What makes these two important psychic agents fail? 
  • Too powerful id impulses (greed, aggression, pleasure).
  • Weakened states of ego and superego, due to high stress, constant pressure, little rest and recovery.
  • Fundamental deficits in the ego and superego, arising from missing or insufficient nurturing of these agents in an earlier life stage.
  • Defensive mechanisms deployed to guard against some underlying, unconscious anxiety, and the intensity and the endurance of the anxiety necessitate an equally entrenched set of defense mechanisms. These defense mechanisms serve its purpose of keeping the ego at some level of comfort and equilibrium, but at the expense of its optimal functioning.

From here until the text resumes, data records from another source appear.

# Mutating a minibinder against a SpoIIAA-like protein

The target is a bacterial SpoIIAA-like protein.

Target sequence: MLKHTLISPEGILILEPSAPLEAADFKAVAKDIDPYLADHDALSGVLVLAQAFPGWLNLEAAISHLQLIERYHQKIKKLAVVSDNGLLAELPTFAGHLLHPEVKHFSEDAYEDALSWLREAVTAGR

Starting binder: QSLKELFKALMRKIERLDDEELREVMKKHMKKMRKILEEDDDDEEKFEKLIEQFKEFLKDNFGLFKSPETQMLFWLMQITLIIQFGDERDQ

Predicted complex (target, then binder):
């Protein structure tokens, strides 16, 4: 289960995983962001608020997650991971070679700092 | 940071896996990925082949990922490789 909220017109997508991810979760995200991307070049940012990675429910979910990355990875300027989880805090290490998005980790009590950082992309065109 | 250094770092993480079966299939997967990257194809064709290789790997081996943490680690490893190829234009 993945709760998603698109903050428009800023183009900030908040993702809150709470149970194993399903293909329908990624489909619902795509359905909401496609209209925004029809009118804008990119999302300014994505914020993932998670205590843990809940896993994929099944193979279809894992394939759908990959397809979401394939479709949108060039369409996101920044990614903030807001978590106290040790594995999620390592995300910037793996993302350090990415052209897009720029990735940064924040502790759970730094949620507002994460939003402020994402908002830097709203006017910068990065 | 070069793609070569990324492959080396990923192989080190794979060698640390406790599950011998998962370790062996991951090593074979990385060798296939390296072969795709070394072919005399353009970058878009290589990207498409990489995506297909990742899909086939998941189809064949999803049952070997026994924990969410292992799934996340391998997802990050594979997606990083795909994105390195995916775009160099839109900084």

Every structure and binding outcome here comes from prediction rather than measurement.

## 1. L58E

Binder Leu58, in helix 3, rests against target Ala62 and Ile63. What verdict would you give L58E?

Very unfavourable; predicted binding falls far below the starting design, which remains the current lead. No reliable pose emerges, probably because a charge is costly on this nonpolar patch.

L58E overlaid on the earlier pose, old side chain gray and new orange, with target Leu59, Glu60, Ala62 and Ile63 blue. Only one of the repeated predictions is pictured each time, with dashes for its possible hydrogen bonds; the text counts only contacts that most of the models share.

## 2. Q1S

Charan and Useem’s quick fixes:
  • Re-engineer the board
  • Turn employees into corporate governors
  • Banish EBITDA
The CEO can certainly engage in ego- and superego-strengthening activities. Also, the CEO can install key people who can effectively assume ego and superego functioning for the the CEO.

This sort of people installation really ought to be a group that can withstand the powerful pathological forces that swirl around the CEO. Alternatively, it can be a group that is outside the CEO’s organization altogether.